*TASK*.
Of the lines below, write out exactly those from the line with "HC Arg33Asn near" through the line with "## HC Ser54Gly and LC Leu36Asp", both included, and skip the rest.

(Stored data entries)
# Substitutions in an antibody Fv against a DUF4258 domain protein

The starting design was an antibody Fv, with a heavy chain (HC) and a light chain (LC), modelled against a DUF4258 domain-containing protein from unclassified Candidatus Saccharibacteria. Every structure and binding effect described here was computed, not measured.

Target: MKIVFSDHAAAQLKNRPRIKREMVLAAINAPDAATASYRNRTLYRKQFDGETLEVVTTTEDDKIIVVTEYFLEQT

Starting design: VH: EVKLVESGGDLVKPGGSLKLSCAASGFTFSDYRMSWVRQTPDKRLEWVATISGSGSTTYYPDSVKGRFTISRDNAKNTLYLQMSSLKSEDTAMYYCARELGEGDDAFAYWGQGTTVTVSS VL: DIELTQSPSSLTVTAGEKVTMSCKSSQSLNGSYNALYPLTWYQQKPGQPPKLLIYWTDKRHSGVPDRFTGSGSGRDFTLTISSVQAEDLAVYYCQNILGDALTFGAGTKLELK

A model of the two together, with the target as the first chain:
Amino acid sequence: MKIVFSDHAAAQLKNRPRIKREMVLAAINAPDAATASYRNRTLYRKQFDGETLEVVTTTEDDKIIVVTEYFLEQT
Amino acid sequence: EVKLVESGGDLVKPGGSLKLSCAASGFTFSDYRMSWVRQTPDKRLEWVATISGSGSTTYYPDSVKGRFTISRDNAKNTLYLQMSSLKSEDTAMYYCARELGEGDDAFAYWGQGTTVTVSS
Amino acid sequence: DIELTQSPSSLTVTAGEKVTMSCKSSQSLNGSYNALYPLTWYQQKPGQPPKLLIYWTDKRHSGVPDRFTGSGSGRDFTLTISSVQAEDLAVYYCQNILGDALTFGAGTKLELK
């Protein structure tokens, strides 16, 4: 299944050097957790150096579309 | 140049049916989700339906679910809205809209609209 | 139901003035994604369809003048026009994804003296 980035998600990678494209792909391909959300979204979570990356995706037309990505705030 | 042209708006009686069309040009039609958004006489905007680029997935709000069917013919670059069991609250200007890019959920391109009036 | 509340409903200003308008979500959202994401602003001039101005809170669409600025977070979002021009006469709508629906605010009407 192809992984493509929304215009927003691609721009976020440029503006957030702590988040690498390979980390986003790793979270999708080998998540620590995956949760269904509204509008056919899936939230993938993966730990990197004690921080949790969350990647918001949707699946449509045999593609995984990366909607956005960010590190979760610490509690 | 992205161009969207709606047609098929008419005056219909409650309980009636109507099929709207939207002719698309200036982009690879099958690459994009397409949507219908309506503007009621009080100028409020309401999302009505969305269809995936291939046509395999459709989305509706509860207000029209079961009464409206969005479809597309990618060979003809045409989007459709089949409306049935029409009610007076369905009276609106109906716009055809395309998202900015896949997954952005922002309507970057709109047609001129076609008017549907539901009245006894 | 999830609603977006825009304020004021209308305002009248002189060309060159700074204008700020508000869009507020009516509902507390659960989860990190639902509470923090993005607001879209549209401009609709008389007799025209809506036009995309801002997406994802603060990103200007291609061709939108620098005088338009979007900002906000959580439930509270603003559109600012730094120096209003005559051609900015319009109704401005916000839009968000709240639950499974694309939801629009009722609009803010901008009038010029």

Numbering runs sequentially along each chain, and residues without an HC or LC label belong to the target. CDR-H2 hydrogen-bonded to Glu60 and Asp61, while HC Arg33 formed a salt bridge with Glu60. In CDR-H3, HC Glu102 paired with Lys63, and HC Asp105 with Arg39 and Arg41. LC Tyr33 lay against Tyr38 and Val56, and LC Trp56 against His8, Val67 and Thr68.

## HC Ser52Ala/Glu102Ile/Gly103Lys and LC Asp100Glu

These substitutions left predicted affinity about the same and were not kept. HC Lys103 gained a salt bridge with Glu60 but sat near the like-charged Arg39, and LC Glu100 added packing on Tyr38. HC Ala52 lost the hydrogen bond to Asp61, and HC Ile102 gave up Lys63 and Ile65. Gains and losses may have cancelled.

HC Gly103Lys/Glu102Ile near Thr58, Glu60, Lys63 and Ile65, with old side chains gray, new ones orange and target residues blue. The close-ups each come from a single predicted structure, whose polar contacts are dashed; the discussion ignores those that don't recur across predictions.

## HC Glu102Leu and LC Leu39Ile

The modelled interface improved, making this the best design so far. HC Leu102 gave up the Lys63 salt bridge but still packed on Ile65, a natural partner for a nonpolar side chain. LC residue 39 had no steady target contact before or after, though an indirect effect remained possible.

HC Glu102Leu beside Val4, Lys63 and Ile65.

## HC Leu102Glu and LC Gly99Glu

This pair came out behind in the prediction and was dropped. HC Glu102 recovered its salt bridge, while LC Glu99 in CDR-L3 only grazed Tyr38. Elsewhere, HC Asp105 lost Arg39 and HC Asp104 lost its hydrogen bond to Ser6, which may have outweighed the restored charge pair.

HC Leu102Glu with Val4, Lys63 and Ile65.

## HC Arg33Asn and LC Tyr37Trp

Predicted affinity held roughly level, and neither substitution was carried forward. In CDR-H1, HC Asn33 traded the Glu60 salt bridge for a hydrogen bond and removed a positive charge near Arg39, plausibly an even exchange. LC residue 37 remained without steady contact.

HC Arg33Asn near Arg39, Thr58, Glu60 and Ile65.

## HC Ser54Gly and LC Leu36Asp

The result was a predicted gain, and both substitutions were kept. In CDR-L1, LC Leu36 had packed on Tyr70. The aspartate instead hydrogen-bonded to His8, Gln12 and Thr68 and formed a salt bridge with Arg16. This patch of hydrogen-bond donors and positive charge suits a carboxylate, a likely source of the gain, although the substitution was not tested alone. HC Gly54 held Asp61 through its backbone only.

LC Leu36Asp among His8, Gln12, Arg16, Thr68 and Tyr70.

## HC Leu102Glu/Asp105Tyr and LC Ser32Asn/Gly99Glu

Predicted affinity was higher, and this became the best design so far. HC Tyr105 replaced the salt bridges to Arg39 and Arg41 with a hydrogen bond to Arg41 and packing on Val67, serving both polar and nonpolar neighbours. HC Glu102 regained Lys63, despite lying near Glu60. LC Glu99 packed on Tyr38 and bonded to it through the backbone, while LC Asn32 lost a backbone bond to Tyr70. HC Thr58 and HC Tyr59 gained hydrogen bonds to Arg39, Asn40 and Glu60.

*EXPECTED ANSWER*.
HC Arg33Asn near Arg39, Thr58, Glu60 and Ile65.

## HC Ser54Gly and LC Leu36Asp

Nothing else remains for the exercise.